Cutting road transport emissions could cost billions more in lost taxes than the government thinks

 
Courtney Goldsmith
Follow Courtney
The government needs a joined-up strategy (Source: Getty)

The government has failed to take full account of the fiscal implications of cleaning up road transport, according to a new report.

Cutting road transport emissions to the legalised carbon targets would leave a £9-23bn hole in fuel duty tax receipts, think tank Policy Exchange argues in a report published today.

The Office for Budgetary Responsibility (OBR) has suggested fuel duty receipts could increase from the current £28bn per year to reach around £40bn by 2030. However, Policy Exchange analysis suggested that to meet lower carbon targets, fuel duty tax receipts would be £17-31bn in 2030.

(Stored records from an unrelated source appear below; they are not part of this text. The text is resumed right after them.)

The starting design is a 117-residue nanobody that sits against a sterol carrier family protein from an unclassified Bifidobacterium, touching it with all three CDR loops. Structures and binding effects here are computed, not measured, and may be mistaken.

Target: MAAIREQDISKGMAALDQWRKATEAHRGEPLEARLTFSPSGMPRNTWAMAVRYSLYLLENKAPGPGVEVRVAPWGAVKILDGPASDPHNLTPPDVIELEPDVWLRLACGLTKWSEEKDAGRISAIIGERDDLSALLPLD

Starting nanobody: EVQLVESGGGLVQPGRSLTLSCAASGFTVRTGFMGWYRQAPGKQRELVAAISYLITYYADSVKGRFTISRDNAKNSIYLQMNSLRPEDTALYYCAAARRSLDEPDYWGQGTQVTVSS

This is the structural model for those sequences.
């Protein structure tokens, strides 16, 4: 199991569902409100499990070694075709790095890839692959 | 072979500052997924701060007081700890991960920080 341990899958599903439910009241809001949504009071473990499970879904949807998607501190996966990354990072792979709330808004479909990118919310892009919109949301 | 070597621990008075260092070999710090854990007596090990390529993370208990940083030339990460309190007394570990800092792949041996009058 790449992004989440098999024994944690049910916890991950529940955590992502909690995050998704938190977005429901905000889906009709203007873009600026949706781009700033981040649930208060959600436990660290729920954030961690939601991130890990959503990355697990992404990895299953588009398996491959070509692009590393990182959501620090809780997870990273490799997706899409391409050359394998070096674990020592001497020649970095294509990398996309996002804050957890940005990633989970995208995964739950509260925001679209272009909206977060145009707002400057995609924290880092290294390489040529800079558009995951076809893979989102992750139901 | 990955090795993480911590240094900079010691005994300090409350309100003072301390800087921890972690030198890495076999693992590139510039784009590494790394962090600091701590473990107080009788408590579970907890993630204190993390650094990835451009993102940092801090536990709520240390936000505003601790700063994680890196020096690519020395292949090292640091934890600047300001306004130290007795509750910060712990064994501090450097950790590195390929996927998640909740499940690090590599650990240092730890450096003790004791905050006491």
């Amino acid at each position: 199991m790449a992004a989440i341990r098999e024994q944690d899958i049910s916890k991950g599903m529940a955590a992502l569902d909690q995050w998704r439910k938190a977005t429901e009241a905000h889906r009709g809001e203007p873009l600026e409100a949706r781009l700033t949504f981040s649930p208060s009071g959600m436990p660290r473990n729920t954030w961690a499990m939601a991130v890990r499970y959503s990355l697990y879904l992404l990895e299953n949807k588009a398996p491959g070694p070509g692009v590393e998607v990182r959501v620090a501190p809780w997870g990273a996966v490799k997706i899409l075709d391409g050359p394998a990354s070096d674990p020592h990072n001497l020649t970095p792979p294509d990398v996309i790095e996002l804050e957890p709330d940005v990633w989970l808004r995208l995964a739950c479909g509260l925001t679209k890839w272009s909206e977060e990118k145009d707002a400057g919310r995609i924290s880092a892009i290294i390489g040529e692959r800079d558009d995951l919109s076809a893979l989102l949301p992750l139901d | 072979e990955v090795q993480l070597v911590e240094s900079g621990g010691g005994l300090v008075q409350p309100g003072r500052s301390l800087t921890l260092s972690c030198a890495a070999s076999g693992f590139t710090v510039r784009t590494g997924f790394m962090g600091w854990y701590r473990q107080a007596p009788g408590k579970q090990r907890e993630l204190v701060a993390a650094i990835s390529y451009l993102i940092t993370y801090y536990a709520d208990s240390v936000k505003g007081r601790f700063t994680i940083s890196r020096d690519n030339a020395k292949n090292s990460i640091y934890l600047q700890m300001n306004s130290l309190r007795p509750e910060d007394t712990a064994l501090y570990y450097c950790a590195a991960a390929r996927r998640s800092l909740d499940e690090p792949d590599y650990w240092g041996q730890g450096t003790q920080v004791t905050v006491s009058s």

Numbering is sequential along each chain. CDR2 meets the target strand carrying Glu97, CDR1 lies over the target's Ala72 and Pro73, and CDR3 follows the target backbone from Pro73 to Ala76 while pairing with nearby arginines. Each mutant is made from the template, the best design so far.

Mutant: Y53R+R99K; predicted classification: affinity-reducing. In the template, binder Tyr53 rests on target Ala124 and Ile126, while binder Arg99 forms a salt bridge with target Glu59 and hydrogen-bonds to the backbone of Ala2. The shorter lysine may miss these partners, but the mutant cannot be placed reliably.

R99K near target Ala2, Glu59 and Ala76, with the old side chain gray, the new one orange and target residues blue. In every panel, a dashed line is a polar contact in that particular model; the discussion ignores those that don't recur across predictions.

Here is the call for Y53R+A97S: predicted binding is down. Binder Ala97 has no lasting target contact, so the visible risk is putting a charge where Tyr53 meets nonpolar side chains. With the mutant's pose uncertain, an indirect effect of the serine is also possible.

Read more: Gatwick is now carbon neutral and uses 100 per cent renewable energy

The cumulative impact on fuel duty receipts could be as much as £170bn between now and 2030.

The report found the OBR and the Department for Transport (DfT) are working off completely different projections for road transport emissions than the Committee on Climate Change.

Policy Exchange said the government needs to create a joined-up strategy to clean up road transport.

The report, Driving Down Emissions, found there is no overarching strategy to deliver the required reductions in vehicle emissions, and it is unclear who is in charge across the government.

"Given that the Queen’s speech commits the government to improving infrastructure to support autonomous and electric vehicles, this strategy is urgently needed," Policy Exchange said.